··· Data for this task

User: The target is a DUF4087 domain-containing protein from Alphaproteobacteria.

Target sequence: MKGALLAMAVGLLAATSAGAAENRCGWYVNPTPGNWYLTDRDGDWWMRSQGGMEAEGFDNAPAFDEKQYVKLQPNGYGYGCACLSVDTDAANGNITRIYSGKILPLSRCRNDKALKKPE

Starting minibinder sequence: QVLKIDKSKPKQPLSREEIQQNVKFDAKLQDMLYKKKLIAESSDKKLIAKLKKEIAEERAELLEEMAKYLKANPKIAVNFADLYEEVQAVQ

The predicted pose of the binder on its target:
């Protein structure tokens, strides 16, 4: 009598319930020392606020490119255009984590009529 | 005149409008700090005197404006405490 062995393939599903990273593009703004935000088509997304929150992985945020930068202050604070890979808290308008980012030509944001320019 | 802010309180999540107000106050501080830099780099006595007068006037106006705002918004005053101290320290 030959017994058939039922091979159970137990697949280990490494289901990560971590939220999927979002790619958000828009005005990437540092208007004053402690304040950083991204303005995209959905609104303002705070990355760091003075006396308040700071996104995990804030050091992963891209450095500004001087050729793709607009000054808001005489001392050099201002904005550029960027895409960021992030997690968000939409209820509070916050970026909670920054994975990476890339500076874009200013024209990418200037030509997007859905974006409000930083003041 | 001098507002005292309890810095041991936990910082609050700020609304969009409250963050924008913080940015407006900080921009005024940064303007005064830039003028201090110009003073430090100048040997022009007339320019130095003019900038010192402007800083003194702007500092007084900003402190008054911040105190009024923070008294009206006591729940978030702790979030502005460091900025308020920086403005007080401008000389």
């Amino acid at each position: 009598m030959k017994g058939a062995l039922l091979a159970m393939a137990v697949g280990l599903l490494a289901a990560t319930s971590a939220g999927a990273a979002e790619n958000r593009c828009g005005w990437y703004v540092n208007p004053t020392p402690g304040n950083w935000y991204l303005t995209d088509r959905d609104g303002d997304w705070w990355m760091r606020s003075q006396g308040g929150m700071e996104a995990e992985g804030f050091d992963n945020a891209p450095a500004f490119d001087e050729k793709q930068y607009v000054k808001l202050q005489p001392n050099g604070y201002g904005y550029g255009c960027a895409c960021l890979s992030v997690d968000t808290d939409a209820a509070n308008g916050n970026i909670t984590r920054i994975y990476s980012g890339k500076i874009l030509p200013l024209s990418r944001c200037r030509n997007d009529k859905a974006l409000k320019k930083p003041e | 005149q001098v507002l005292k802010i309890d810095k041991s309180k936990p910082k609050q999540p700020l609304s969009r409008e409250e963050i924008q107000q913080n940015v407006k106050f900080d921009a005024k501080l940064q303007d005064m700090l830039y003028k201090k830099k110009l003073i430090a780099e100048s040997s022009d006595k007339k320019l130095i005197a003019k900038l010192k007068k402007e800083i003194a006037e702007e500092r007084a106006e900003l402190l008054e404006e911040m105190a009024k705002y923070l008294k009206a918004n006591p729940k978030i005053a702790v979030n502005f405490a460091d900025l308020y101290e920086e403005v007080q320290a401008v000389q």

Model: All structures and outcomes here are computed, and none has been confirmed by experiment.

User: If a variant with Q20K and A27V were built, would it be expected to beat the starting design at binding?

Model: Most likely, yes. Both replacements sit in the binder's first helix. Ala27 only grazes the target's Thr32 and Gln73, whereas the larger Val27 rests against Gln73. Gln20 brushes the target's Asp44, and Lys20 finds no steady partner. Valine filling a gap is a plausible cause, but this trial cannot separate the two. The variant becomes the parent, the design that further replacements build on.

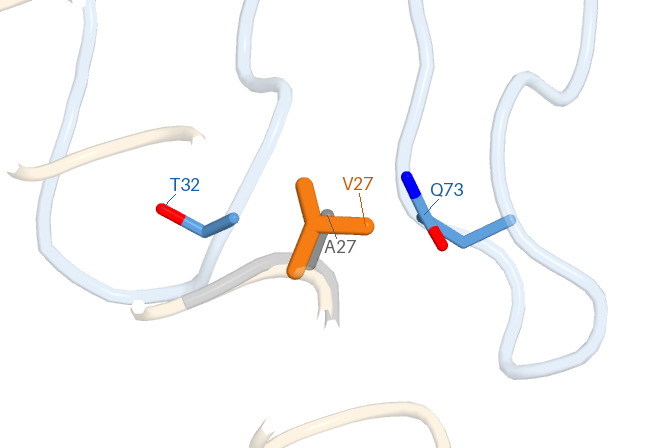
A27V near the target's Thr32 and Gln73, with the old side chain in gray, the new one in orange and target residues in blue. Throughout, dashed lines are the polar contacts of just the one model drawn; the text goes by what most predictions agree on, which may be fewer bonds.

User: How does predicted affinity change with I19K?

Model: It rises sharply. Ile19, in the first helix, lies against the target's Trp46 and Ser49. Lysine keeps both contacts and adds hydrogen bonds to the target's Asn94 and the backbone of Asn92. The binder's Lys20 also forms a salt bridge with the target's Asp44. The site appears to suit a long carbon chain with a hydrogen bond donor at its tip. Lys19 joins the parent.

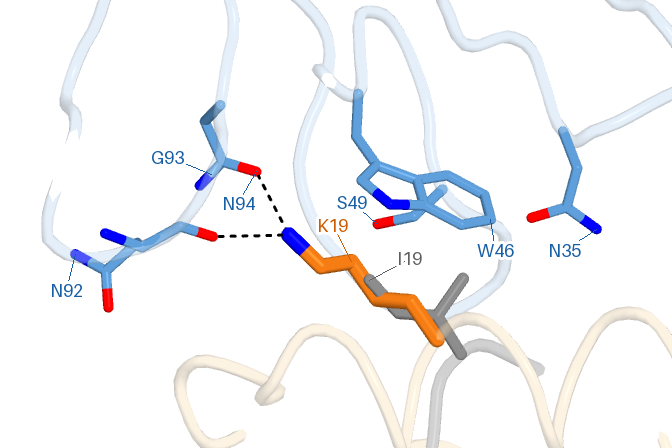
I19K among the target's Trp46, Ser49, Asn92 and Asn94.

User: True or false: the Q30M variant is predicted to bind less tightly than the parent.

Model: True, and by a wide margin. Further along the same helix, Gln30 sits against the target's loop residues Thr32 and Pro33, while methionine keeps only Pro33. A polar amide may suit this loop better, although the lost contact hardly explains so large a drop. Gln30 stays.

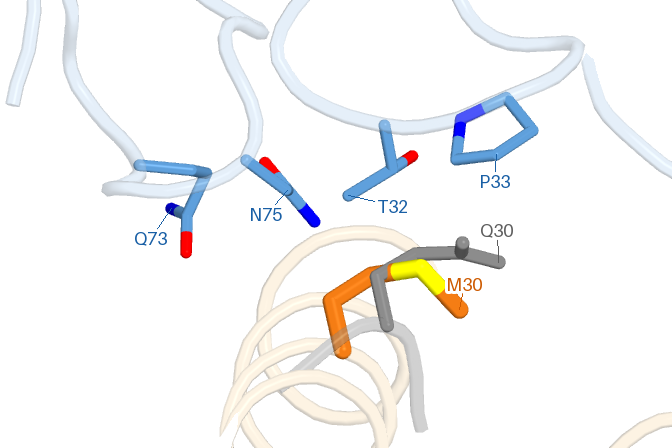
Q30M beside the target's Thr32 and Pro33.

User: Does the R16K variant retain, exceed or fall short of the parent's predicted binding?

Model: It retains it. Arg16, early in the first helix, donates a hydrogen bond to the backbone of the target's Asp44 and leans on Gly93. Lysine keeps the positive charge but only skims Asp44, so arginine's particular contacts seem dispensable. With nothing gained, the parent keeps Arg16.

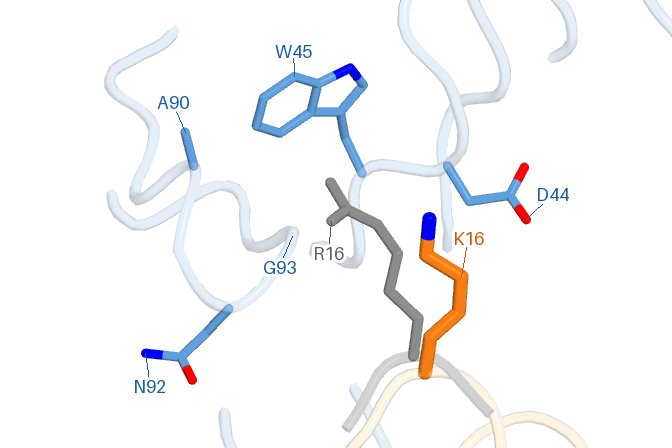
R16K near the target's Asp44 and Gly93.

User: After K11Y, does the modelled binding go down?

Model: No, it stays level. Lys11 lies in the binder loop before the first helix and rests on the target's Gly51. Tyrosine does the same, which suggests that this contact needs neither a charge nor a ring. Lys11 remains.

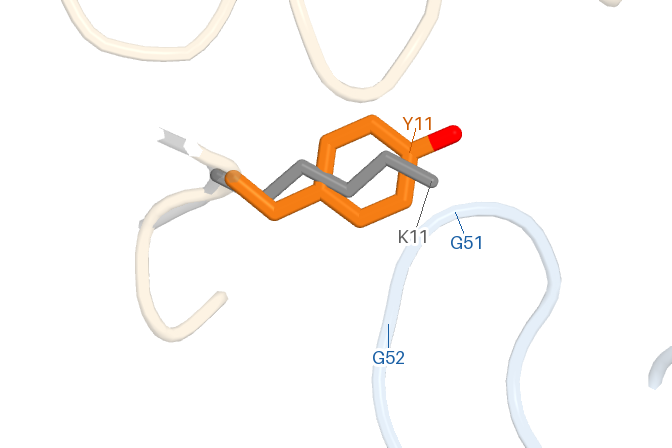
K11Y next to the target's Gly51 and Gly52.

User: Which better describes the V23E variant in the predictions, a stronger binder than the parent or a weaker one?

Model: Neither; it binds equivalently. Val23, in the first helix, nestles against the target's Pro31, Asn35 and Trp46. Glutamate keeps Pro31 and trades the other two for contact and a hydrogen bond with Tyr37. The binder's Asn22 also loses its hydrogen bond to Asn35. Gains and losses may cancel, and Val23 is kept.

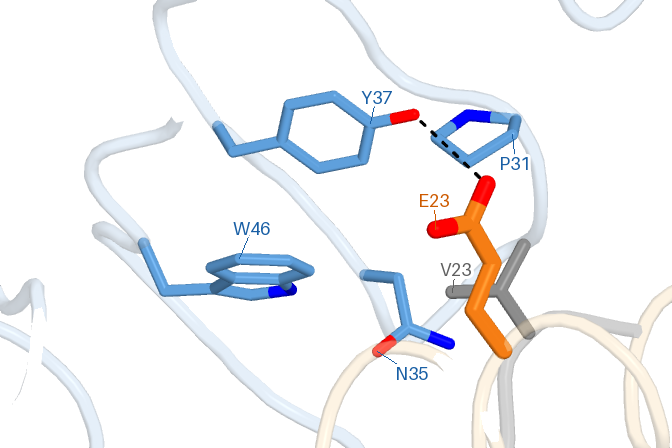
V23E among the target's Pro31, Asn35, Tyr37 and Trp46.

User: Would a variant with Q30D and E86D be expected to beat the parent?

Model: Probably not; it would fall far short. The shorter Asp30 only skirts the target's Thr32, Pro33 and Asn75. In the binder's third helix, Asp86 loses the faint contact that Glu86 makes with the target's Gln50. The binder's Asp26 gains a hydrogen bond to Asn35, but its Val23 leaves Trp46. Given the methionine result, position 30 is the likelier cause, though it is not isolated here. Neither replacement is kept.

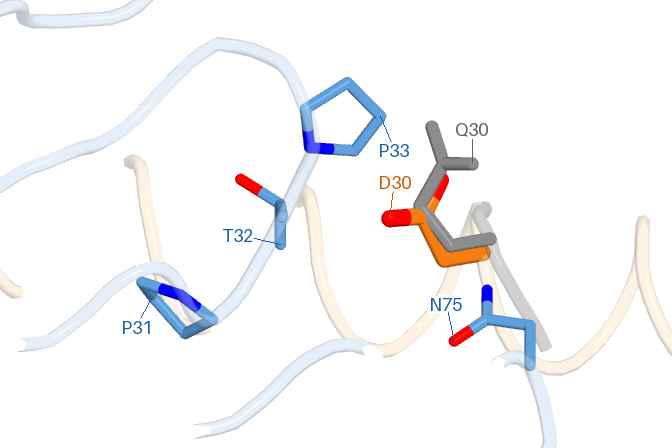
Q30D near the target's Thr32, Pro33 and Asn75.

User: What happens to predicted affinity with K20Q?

······

Aim of the task:
What is needed is every line from the start of the entries through the line containing "The predicted pose", returned word for word and nothing else.

Task response:
User: The target is a DUF4087 domain-containing protein from Alphaproteobacteria.

Target sequence: MKGALLAMAVGLLAATSAGAAENRCGWYVNPTPGNWYLTDRDGDWWMRSQGGMEAEGFDNAPAFDEKQYVKLQPNGYGYGCACLSVDTDAANGNITRIYSGKILPLSRCRNDKALKKPE

Starting minibinder sequence: QVLKIDKSKPKQPLSREEIQQNVKFDAKLQDMLYKKKLIAESSDKKLIAKLKKEIAEERAELLEEMAKYLKANPKIAVNFADLYEEVQAVQ

The predicted pose of the binder on its target:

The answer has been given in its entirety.